Information:
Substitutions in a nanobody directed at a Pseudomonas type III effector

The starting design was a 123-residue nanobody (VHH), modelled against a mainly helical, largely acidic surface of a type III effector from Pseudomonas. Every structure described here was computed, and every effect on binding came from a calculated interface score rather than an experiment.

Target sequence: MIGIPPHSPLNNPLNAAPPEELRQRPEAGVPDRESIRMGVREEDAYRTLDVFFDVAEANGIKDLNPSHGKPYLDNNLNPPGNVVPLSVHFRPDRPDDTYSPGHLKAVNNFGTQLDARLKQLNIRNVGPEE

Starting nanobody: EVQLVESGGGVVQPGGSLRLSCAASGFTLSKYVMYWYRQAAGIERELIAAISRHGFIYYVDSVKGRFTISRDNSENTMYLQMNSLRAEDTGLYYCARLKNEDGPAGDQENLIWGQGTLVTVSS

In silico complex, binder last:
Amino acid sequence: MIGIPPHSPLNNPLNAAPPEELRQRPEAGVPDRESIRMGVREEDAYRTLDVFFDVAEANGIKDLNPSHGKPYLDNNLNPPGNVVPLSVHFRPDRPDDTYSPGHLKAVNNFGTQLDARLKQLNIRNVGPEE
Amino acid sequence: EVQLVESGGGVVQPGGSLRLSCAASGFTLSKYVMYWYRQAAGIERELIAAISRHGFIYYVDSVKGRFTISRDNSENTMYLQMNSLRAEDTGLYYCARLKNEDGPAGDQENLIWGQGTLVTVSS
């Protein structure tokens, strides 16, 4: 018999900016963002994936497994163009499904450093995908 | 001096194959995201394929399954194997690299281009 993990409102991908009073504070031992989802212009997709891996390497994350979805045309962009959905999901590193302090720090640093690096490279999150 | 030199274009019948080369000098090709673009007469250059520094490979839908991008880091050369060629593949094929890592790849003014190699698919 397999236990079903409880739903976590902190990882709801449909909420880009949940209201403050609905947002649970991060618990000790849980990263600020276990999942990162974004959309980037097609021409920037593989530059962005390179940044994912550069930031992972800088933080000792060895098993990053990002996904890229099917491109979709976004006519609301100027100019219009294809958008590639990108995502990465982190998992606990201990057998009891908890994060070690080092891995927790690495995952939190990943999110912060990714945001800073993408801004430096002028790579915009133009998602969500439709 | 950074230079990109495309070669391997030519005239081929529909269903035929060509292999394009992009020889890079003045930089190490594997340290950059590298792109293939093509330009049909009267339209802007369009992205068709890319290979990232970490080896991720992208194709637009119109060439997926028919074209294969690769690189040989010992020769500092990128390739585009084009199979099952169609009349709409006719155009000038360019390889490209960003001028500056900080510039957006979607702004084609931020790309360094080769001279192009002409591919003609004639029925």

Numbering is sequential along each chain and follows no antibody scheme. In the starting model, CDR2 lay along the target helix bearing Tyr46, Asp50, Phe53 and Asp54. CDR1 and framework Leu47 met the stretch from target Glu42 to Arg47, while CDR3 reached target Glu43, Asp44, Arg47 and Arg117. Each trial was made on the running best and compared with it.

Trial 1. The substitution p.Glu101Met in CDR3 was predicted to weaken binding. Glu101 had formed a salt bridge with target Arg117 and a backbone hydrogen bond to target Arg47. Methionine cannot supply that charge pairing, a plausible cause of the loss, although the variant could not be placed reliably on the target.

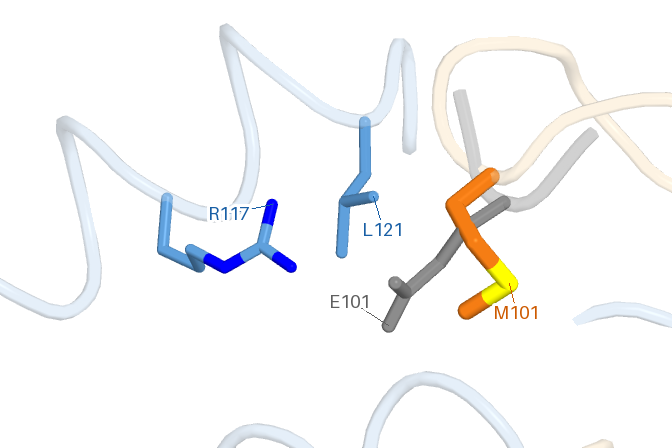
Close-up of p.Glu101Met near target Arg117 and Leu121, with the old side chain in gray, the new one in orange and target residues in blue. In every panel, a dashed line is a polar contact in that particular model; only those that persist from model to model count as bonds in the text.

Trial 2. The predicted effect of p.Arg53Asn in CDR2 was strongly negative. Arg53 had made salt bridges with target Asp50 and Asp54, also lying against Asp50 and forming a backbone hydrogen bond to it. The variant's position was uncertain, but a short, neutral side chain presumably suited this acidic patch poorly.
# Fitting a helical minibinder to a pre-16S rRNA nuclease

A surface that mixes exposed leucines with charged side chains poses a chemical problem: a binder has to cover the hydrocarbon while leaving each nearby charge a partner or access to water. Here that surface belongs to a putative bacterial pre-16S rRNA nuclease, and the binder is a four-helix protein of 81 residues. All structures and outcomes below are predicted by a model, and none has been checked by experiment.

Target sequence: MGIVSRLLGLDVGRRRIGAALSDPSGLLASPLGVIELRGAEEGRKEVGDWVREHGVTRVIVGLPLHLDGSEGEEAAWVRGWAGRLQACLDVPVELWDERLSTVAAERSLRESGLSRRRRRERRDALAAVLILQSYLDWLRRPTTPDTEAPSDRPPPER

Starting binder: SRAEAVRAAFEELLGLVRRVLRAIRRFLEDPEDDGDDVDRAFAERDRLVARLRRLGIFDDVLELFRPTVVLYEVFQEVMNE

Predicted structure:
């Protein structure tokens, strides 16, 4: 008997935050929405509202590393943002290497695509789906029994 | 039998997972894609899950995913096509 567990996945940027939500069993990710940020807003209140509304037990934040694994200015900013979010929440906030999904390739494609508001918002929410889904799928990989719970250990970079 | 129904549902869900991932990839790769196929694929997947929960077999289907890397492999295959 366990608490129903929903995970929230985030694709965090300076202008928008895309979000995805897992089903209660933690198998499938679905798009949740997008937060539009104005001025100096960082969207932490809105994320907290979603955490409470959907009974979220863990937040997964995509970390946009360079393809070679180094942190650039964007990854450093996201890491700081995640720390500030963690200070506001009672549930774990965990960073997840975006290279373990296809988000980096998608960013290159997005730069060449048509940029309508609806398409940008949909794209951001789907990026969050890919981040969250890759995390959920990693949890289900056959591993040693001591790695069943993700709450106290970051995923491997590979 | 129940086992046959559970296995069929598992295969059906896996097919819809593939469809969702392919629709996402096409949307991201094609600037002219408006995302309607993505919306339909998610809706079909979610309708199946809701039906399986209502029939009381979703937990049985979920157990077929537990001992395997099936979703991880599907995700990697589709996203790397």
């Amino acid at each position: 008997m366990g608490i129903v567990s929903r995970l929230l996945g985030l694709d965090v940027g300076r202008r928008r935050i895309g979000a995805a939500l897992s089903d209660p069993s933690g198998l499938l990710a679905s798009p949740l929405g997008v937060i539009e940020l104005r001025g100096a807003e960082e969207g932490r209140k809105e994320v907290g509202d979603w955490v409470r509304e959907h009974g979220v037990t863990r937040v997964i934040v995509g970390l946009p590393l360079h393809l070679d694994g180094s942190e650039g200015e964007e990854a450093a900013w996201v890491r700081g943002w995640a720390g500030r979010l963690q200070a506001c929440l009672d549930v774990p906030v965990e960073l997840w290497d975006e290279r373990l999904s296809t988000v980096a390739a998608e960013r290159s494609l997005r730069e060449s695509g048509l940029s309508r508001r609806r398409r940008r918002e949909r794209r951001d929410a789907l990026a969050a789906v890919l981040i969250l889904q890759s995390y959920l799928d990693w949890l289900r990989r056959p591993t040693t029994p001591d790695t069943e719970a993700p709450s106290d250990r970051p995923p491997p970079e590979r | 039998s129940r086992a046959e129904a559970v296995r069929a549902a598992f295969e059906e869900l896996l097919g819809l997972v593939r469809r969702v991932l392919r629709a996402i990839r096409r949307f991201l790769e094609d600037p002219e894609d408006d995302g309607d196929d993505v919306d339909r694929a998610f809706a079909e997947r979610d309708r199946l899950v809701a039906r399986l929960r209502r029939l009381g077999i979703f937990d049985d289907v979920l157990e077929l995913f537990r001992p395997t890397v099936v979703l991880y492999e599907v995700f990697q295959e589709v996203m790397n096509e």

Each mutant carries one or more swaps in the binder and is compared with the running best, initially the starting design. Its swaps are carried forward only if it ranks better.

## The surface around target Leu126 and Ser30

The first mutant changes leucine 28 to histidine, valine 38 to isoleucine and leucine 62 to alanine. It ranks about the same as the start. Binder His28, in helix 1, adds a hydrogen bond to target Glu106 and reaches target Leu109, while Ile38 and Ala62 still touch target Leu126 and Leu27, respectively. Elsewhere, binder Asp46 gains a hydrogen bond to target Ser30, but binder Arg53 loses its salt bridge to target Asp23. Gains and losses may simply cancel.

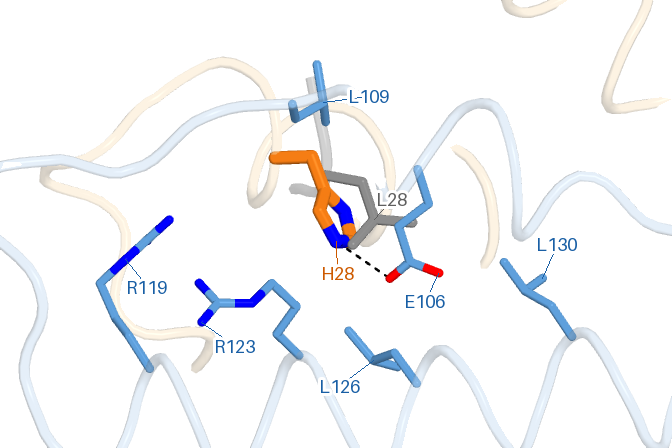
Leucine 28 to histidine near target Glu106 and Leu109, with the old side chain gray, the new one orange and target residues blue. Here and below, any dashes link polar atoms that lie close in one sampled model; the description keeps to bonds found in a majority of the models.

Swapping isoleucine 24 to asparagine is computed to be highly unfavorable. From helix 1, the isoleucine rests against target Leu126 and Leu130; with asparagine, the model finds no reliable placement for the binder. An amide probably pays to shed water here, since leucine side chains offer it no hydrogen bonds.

What is required: Start at the line containing "Trial 1. The" above and stop at the line containing "# Fitting a". Output those lines exactly, both included, but none of the pictures.

Reply to the task:
Trial 1. The substitution p.Glu101Met in CDR3 was predicted to weaken binding. Glu101 had formed a salt bridge with target Arg117 and a backbone hydrogen bond to target Arg47. Methionine cannot supply that charge pairing, a plausible cause of the loss, although the variant could not be placed reliably on the target.

Close-up of p.Glu101Met near target Arg117 and Leu121, with the old side chain in gray, the new one in orange and target residues in blue. In every panel, a dashed line is a polar contact in that particular model; only those that persist from model to model count as bonds in the text.

Trial 2. The predicted effect of p.Arg53Asn in CDR2 was strongly negative. Arg53 had made salt bridges with target Asp50 and Asp54, also lying against Asp50 and forming a backbone hydrogen bond to it. The variant's position was uncertain, but a short, neutral side chain presumably suited this acidic patch poorly.
# Fitting a helical minibinder to a pre-16S rRNA nuclease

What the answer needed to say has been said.